_WORK TO COMPLETE:_
Lines from the entries below that hold "with" form the answer; copy all of them.

_PROVIDED MATERIAL:_
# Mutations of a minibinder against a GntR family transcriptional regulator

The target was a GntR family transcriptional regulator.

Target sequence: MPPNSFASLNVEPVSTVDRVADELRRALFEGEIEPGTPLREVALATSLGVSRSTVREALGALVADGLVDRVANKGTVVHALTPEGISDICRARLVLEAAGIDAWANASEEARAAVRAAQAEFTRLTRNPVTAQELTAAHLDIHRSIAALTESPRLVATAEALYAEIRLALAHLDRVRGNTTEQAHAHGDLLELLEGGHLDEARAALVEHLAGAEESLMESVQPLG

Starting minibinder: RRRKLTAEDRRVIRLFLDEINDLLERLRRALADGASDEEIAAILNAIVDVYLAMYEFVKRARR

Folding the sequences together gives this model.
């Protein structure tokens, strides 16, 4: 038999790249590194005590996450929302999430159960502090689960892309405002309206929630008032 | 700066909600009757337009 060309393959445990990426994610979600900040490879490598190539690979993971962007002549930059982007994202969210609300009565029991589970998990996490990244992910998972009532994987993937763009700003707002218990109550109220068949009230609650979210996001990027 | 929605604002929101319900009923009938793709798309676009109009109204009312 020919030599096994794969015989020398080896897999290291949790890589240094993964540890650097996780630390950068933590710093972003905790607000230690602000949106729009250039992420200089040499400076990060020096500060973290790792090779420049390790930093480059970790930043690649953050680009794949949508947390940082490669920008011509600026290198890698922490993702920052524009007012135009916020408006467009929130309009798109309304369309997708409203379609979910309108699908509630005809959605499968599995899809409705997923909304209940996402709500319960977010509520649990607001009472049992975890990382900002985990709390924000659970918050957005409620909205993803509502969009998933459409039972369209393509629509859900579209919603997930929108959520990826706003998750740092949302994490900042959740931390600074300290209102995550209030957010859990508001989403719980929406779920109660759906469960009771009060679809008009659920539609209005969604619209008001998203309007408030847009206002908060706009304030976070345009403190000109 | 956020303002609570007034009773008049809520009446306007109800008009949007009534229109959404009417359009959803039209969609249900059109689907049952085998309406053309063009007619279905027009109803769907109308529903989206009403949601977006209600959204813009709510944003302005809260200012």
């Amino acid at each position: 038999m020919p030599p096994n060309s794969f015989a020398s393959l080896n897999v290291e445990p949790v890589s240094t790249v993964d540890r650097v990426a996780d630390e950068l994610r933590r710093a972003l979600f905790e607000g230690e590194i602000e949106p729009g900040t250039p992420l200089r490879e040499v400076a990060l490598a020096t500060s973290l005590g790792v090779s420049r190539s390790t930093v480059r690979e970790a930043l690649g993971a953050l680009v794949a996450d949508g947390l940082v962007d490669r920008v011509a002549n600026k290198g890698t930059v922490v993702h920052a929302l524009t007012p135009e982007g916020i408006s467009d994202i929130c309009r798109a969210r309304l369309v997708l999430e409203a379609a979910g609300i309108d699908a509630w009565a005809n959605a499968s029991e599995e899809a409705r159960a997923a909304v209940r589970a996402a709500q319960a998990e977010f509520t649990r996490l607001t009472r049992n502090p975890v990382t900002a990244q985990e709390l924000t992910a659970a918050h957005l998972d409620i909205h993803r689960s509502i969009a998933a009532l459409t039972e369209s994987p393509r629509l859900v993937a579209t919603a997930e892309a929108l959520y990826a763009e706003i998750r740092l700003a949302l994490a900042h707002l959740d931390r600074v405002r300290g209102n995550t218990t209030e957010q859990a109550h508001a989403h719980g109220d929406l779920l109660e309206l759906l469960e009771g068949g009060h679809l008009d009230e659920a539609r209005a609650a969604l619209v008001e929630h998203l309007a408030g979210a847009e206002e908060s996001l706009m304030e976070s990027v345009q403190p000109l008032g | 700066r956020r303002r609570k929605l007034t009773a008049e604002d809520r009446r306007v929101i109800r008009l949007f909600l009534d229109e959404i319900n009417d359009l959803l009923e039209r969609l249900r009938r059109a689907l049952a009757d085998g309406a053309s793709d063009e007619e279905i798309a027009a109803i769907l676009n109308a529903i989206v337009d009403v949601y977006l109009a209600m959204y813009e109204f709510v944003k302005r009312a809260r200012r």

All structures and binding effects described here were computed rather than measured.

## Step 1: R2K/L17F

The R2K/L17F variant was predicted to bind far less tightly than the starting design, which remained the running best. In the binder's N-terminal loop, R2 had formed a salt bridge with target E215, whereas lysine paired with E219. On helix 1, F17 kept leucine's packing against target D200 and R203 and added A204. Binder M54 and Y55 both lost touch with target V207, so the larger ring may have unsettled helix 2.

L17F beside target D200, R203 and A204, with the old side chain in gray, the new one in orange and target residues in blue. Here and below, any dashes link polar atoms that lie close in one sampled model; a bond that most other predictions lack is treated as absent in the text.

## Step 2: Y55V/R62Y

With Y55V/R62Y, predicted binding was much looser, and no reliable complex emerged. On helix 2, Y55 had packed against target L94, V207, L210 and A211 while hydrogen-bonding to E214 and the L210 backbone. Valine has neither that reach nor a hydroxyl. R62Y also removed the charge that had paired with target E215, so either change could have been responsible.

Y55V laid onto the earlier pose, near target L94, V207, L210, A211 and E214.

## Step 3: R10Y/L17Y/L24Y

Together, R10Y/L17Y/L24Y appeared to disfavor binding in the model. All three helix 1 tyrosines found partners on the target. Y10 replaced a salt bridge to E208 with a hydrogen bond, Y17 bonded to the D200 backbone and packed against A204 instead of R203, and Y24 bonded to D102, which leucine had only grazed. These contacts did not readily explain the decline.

_ANSWER FOR THIS EXERCISE:_
The R2K/L17F variant was predicted to bind far less tightly than the starting design, which remained the running best. In the binder's N-terminal loop, R2 had formed a salt bridge with target E215, whereas lysine paired with E219. On helix 1, F17 kept leucine's packing against target D200 and R203 and added A204. Binder M54 and Y55 both lost touch with target V207, so the larger ring may have unsettled helix 2.
L17F beside target D200, R203 and A204, with the old side chain in gray, the new one in orange and target residues in blue. Here and below, any dashes link polar atoms that lie close in one sampled model; a bond that most other predictions lack is treated as absent in the text.
With Y55V/R62Y, predicted binding was much looser, and no reliable complex emerged. On helix 2, Y55 had packed against target L94, V207, L210 and A211 while hydrogen-bonding to E214 and the L210 backbone. Valine has neither that reach nor a hydroxyl. R62Y also removed the charge that had paired with target E215, so either change could have been responsible.
Together, R10Y/L17Y/L24Y appeared to disfavor binding in the model. All three helix 1 tyrosines found partners on the target. Y10 replaced a salt bridge to E208 with a hydrogen bond, Y17 bonded to the D200 backbone and packed against A204 instead of R203, and Y24 bonded to D102, which leucine had only grazed. These contacts did not readily explain the decline.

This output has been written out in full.